### TASK TO CARRY OUT
Starting at the line that contains "A53F along target W15, L16, V17, E18 and P19.", write out every line to the end of the records below exactly, and leave out the pictures.

Collected data
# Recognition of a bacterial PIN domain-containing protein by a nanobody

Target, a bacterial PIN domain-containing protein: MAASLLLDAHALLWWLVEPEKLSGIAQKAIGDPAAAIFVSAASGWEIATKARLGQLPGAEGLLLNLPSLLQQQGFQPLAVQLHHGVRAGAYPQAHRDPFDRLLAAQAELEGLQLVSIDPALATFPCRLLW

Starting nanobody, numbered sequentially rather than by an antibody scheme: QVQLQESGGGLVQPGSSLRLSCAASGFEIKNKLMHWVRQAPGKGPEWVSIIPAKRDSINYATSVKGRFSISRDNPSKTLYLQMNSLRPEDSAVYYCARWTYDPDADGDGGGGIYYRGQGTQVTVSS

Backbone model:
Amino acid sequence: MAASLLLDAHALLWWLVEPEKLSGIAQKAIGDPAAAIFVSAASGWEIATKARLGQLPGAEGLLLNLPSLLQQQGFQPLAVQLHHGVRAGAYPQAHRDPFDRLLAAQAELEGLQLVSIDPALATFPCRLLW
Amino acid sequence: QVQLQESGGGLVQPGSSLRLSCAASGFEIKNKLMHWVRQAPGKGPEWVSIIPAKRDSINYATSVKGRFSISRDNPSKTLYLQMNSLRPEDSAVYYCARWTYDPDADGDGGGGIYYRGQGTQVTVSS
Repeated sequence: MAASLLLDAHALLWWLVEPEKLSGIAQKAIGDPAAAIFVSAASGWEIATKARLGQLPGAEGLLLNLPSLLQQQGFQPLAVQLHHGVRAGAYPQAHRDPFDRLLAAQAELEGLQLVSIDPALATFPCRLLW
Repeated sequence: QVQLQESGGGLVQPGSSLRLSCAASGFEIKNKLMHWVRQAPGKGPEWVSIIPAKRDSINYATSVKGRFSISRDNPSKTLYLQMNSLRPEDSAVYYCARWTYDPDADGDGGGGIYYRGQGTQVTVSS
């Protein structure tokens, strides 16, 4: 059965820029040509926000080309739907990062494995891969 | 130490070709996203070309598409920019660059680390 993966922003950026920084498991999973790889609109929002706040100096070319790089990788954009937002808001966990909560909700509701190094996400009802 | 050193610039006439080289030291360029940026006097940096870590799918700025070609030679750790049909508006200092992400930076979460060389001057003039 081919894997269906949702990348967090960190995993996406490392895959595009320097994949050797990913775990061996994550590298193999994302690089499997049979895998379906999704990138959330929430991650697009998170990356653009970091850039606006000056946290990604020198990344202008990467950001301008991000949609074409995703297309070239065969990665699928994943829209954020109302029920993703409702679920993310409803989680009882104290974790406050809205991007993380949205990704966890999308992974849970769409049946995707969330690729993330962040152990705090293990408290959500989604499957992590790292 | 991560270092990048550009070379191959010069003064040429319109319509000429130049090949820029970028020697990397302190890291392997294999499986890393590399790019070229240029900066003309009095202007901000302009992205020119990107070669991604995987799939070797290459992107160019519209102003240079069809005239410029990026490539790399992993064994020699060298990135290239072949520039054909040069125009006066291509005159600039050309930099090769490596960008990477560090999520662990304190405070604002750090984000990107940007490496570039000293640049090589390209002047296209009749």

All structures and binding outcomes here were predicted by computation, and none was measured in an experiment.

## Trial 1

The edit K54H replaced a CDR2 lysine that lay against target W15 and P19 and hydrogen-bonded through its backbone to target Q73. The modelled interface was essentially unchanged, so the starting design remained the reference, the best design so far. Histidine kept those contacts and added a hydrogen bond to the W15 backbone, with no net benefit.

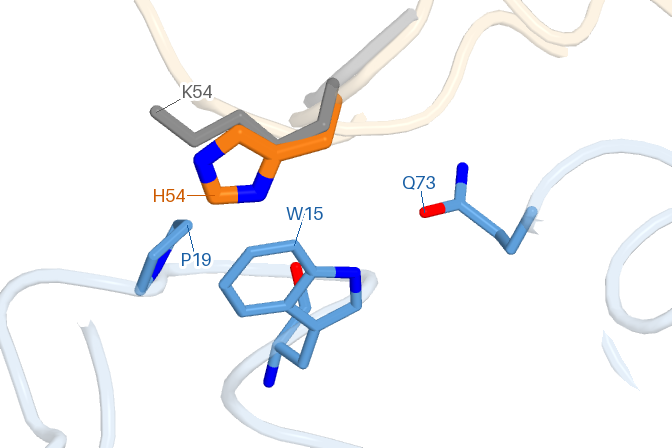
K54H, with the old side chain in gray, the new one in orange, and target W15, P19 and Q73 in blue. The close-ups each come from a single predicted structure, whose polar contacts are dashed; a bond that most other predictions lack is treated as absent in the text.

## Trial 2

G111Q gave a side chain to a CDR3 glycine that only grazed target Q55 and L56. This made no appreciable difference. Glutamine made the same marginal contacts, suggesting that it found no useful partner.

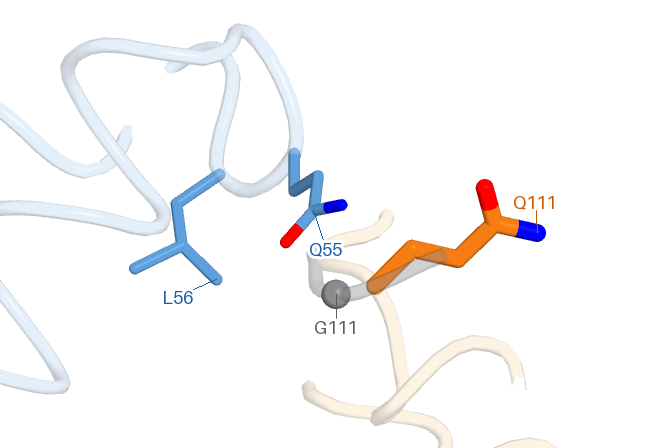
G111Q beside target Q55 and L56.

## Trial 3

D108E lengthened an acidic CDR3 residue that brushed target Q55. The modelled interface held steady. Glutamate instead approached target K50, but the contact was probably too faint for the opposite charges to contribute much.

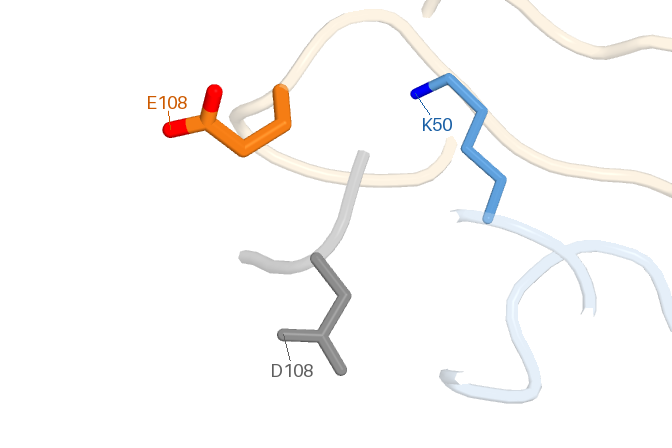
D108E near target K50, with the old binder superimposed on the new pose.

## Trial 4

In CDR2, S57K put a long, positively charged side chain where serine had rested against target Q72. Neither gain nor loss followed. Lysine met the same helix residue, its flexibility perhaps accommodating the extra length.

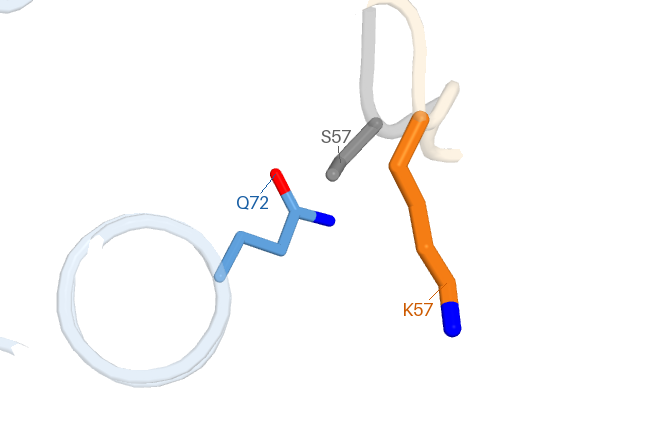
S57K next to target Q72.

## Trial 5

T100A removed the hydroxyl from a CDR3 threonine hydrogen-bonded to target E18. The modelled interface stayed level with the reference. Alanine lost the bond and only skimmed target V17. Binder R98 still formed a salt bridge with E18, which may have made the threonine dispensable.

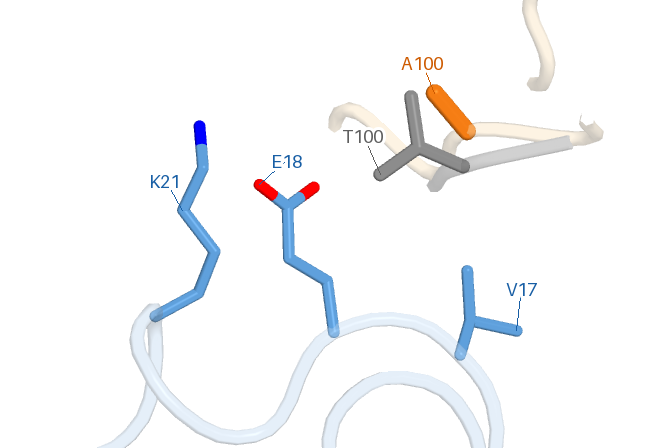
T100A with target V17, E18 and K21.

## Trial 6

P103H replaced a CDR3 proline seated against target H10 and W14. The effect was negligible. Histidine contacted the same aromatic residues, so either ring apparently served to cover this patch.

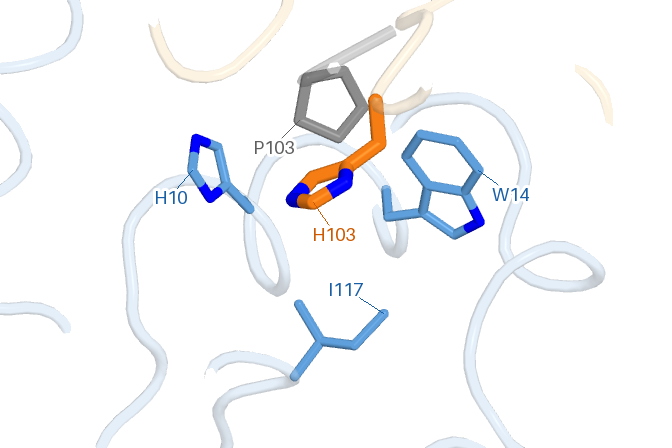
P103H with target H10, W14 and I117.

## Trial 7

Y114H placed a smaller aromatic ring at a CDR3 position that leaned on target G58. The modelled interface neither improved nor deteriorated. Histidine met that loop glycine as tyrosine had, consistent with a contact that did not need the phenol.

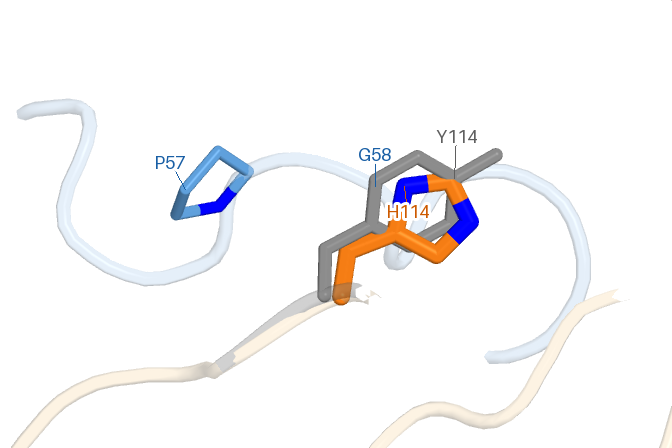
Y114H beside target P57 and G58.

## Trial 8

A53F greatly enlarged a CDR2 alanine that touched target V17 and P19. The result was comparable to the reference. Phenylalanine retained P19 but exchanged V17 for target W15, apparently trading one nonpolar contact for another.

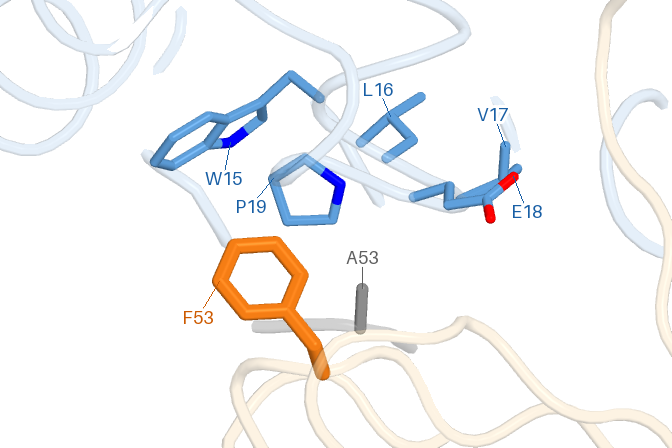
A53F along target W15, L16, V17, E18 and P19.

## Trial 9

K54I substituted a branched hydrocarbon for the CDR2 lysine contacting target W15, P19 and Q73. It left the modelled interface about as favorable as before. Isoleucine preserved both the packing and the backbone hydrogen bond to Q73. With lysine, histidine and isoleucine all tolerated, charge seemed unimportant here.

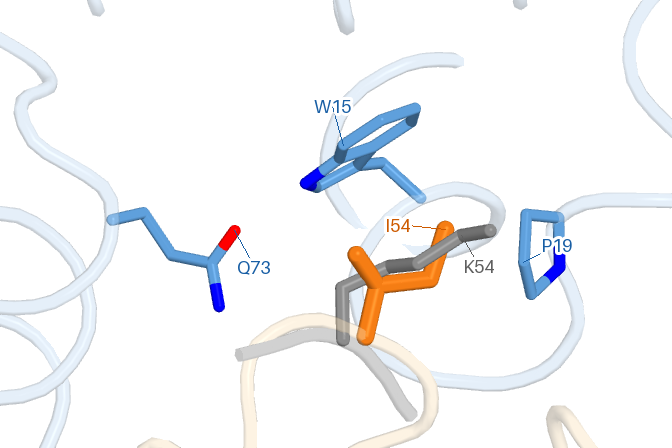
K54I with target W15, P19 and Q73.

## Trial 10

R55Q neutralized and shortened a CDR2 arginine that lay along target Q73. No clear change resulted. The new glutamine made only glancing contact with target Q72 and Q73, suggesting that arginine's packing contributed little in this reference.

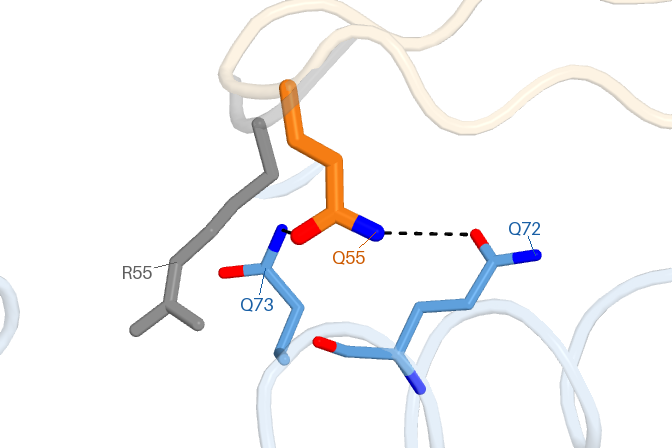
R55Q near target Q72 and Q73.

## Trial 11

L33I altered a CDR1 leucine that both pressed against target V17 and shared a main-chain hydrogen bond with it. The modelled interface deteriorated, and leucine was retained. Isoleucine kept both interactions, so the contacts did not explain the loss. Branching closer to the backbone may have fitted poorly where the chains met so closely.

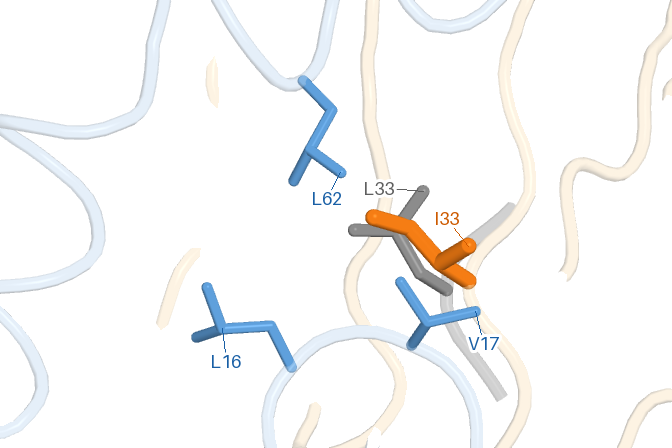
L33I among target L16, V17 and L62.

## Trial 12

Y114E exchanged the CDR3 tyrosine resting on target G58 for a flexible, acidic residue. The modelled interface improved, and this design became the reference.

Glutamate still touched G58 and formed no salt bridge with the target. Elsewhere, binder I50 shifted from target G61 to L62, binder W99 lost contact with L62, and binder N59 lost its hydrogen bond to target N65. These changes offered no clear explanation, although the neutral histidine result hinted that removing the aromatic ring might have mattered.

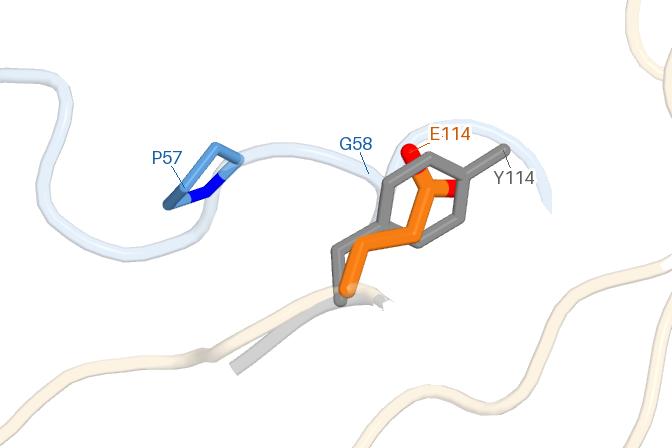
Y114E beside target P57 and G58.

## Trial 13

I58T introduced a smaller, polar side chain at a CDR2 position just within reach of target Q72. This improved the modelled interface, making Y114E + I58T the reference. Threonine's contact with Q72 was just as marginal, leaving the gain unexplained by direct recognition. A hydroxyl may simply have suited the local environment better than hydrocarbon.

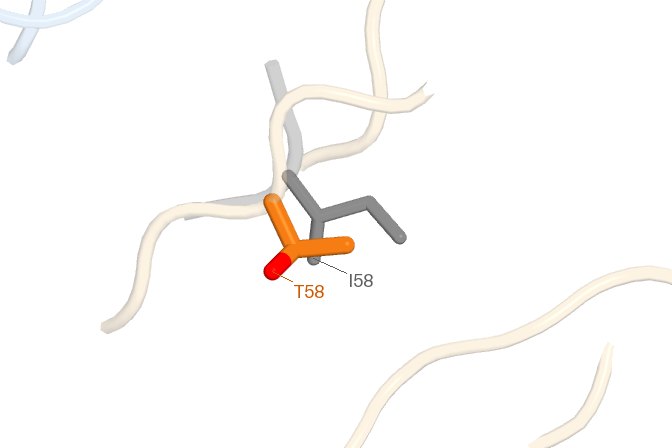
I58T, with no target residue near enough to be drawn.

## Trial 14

### ANSWER BOX
A53F along target W15, L16, V17, E18 and P19.

## Trial 9

K54I substituted a branched hydrocarbon for the CDR2 lysine contacting target W15, P19 and Q73. It left the modelled interface about as favorable as before. Isoleucine preserved both the packing and the backbone hydrogen bond to Q73. With lysine, histidine and isoleucine all tolerated, charge seemed unimportant here.

K54I with target W15, P19 and Q73.

## Trial 10

R55Q neutralized and shortened a CDR2 arginine that lay along target Q73. No clear change resulted. The new glutamine made only glancing contact with target Q72 and Q73, suggesting that arginine's packing contributed little in this reference.

R55Q near target Q72 and Q73.

## Trial 11

L33I altered a CDR1 leucine that both pressed against target V17 and shared a main-chain hydrogen bond with it. The modelled interface deteriorated, and leucine was retained. Isoleucine kept both interactions, so the contacts did not explain the loss. Branching closer to the backbone may have fitted poorly where the chains met so closely.

L33I among target L16, V17 and L62.

## Trial 12

Y114E exchanged the CDR3 tyrosine resting on target G58 for a flexible, acidic residue. The modelled interface improved, and this design became the reference.

Glutamate still touched G58 and formed no salt bridge with the target. Elsewhere, binder I50 shifted from target G61 to L62, binder W99 lost contact with L62, and binder N59 lost its hydrogen bond to target N65. These changes offered no clear explanation, although the neutral histidine result hinted that removing the aromatic ring might have mattered.

Y114E beside target P57 and G58.

## Trial 13

I58T introduced a smaller, polar side chain at a CDR2 position just within reach of target Q72. This improved the modelled interface, making Y114E + I58T the reference. Threonine's contact with Q72 was just as marginal, leaving the gain unexplained by direct recognition. A hydroxyl may simply have suited the local environment better than hydrocarbon.

I58T, with no target residue near enough to be drawn.

## Trial 14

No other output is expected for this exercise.